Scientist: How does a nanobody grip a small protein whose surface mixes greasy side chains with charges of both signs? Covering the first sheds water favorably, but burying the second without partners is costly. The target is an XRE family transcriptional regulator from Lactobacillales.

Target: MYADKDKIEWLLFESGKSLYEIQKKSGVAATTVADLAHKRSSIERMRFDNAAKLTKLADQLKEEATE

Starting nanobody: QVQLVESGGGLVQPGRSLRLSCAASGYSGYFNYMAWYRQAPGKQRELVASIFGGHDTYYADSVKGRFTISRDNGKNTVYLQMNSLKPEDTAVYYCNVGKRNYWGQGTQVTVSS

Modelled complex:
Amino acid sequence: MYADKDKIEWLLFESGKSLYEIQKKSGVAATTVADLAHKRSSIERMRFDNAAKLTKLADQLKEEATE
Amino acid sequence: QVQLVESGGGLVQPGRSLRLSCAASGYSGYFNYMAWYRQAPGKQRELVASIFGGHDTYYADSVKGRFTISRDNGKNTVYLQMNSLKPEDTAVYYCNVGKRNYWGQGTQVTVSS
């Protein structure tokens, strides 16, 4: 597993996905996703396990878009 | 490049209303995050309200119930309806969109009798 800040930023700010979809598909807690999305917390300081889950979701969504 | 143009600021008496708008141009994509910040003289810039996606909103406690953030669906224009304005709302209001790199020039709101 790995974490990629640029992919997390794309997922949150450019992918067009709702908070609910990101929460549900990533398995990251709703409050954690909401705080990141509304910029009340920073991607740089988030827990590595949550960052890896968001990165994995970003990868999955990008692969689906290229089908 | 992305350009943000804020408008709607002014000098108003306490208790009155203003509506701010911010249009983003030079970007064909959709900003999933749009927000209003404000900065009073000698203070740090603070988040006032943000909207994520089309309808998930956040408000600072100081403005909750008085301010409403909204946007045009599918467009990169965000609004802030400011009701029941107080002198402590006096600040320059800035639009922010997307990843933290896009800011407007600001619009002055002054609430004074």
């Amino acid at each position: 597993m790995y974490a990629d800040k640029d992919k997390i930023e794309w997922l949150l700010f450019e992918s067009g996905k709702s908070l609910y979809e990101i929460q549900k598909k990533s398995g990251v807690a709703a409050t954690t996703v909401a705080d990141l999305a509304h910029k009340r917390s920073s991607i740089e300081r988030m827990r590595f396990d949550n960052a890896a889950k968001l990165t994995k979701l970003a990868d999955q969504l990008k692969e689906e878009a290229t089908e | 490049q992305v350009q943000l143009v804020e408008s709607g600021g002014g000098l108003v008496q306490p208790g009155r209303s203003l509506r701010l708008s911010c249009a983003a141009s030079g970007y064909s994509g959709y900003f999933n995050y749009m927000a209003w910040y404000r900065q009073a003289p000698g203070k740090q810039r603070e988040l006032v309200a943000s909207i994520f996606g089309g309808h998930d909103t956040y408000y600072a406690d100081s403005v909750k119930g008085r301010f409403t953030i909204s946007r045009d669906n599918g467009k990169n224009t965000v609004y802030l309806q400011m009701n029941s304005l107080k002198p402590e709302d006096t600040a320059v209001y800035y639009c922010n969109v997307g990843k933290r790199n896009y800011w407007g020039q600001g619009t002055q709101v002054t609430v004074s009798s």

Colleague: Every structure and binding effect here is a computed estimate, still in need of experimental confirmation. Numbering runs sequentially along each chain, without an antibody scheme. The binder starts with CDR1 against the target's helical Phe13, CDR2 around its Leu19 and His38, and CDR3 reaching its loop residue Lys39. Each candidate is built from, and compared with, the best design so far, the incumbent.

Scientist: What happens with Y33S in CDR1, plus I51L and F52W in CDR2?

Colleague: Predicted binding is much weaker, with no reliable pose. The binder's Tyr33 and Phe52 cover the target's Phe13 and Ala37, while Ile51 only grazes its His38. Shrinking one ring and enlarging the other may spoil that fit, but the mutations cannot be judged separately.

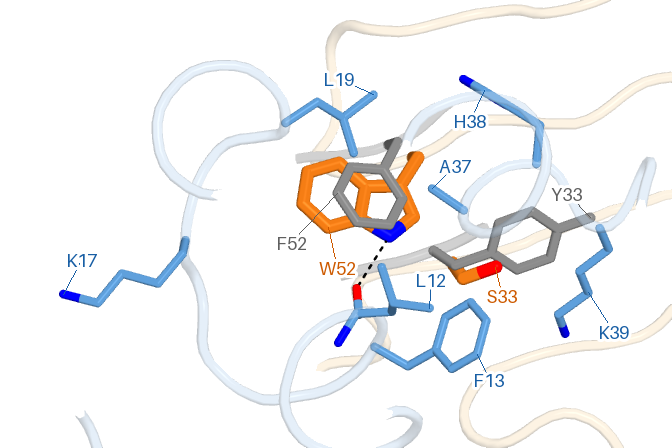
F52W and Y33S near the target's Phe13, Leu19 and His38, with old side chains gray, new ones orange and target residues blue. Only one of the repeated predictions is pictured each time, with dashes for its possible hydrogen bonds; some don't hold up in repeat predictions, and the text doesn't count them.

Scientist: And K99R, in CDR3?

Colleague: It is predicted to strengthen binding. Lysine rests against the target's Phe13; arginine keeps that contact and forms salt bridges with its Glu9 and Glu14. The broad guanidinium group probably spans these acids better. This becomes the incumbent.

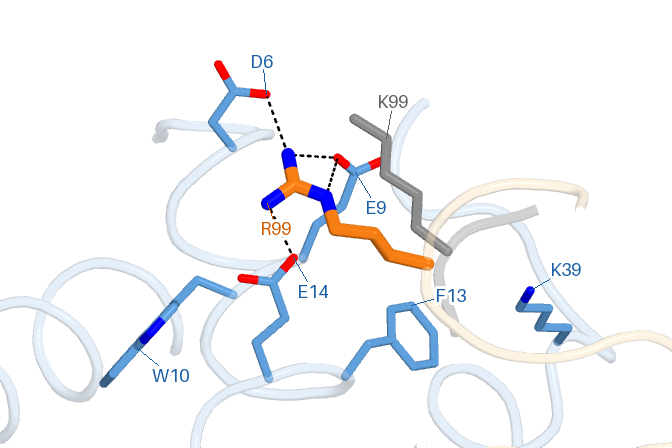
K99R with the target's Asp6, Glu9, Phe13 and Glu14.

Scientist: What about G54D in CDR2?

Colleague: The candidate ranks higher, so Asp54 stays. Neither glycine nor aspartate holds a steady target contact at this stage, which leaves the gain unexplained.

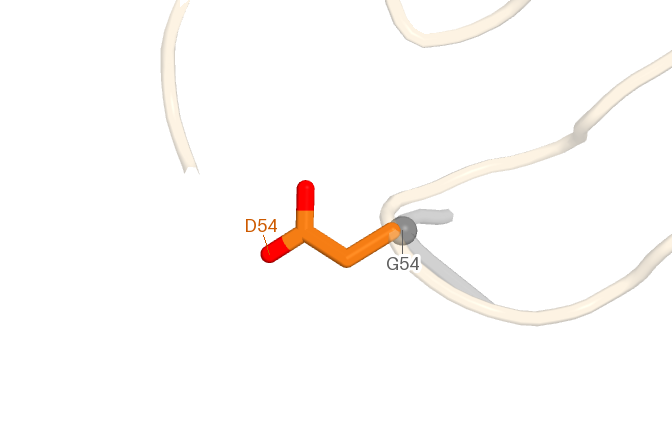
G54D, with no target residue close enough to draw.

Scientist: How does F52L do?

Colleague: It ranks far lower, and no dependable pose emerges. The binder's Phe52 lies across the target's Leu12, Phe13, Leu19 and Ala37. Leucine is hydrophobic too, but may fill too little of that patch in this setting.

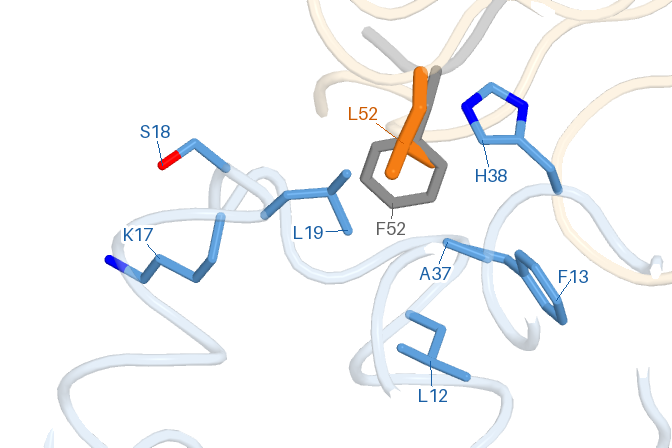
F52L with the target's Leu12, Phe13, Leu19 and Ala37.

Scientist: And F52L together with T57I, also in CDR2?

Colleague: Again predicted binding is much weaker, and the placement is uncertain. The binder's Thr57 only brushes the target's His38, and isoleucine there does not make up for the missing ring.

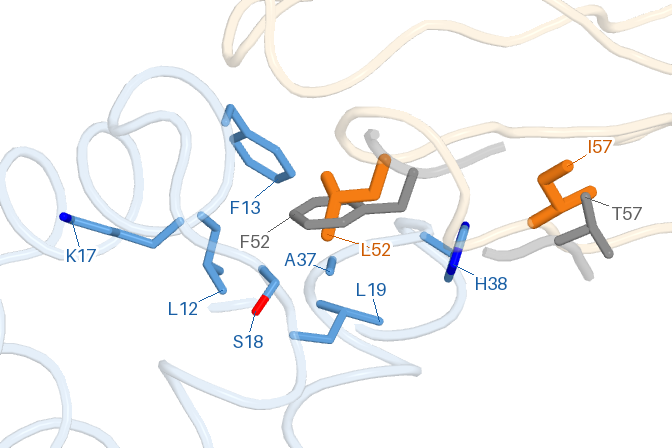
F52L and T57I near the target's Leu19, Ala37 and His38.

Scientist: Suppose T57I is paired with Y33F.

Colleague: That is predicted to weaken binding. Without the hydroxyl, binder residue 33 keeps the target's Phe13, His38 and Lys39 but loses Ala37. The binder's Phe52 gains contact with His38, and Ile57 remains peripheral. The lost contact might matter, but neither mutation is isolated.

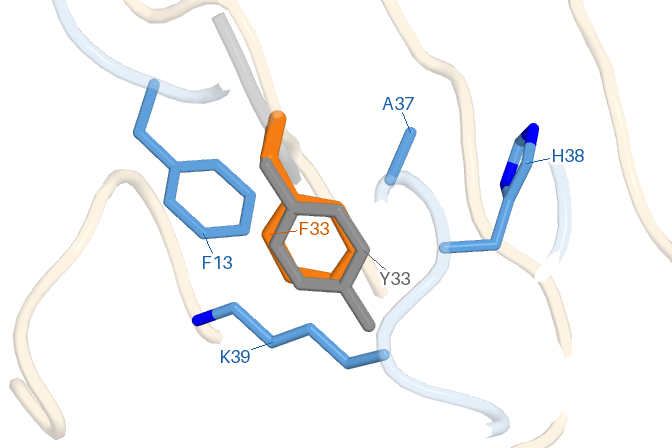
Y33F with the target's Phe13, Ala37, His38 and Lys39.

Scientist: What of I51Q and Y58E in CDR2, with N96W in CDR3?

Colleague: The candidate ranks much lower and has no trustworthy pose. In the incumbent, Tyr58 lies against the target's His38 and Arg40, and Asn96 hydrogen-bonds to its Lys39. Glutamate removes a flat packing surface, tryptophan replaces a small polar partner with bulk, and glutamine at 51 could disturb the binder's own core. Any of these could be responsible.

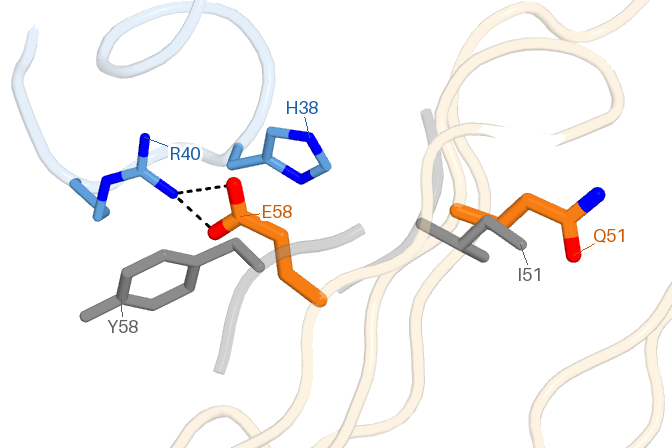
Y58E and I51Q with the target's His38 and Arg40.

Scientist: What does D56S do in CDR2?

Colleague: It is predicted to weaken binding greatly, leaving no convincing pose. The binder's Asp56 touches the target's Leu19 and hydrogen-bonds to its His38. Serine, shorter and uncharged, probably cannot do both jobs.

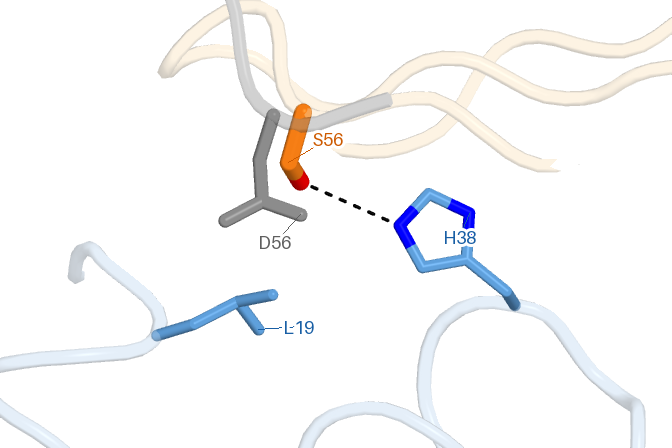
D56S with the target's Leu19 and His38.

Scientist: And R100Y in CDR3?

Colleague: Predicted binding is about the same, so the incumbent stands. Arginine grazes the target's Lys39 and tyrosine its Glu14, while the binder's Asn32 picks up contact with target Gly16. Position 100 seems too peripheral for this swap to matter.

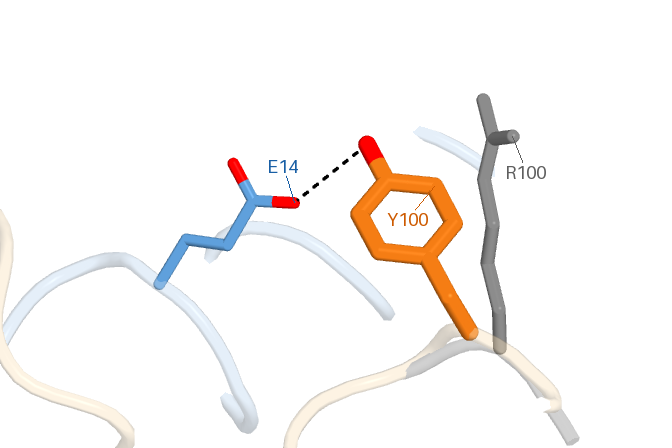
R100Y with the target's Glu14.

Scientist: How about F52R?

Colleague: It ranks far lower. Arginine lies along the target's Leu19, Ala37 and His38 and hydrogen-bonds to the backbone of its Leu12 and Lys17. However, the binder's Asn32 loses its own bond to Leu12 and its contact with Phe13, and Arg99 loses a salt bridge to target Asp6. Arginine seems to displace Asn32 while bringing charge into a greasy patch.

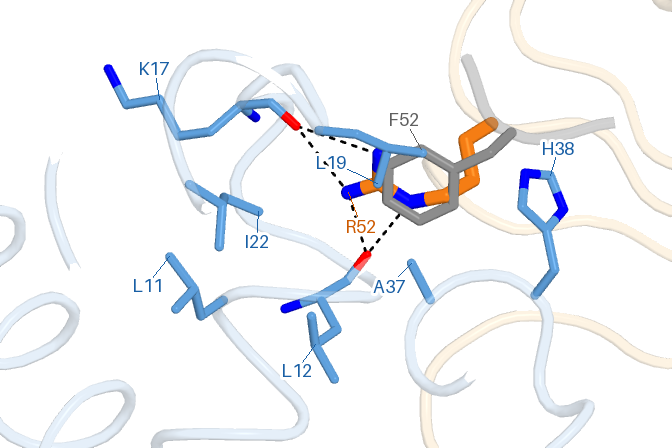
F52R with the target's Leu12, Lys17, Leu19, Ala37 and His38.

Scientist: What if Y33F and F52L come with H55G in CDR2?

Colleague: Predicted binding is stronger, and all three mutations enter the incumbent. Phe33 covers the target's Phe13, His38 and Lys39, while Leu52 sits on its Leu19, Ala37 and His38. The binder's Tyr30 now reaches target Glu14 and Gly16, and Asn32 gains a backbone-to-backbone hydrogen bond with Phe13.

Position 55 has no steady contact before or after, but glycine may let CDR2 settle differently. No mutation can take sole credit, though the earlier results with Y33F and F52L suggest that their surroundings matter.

--

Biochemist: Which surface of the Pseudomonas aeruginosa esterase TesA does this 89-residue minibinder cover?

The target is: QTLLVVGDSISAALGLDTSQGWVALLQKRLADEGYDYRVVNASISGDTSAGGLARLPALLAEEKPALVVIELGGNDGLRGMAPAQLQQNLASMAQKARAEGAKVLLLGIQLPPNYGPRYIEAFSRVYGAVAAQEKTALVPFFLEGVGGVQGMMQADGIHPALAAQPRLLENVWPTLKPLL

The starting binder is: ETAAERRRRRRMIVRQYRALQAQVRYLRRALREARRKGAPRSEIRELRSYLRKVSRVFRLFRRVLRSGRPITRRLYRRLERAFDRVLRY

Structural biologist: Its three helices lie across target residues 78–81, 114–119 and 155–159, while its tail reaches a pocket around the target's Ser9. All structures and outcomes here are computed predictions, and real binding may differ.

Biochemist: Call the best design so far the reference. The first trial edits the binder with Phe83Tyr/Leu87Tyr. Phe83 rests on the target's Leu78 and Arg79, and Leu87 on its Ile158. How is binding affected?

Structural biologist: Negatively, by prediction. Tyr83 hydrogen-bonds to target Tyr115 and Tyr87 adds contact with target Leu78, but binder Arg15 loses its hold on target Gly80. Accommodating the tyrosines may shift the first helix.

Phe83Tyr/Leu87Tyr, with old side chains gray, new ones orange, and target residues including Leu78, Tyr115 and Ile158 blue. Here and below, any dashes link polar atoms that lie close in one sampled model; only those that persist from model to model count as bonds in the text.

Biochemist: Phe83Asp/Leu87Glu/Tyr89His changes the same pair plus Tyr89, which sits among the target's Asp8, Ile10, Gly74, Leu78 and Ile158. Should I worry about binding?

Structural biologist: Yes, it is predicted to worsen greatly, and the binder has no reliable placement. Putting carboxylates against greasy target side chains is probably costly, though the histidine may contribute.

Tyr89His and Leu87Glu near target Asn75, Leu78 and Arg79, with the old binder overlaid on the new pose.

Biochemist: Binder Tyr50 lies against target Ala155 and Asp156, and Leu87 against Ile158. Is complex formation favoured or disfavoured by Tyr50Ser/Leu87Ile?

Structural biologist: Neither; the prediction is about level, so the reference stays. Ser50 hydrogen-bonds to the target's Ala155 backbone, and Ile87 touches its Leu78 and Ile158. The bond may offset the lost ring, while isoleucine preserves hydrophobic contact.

## [WHAT THE TASK REQUIRES]
Only lines holding the word "nanobody" are wanted; list them all from the material.

## [RESPONSE TO THIS EXERCISE]
Scientist: How does a nanobody grip a small protein whose surface mixes greasy side chains with charges of both signs? Covering the first sheds water favorably, but burying the second without partners is costly. The target is an XRE family transcriptional regulator from Lactobacillales.
Starting nanobody: QVQLVESGGGLVQPGRSLRLSCAASGYSGYFNYMAWYRQAPGKQRELVASIFGGHDTYYADSVKGRFTISRDNGKNTVYLQMNSLKPEDTAVYYCNVGKRNYWGQGTQVTVSS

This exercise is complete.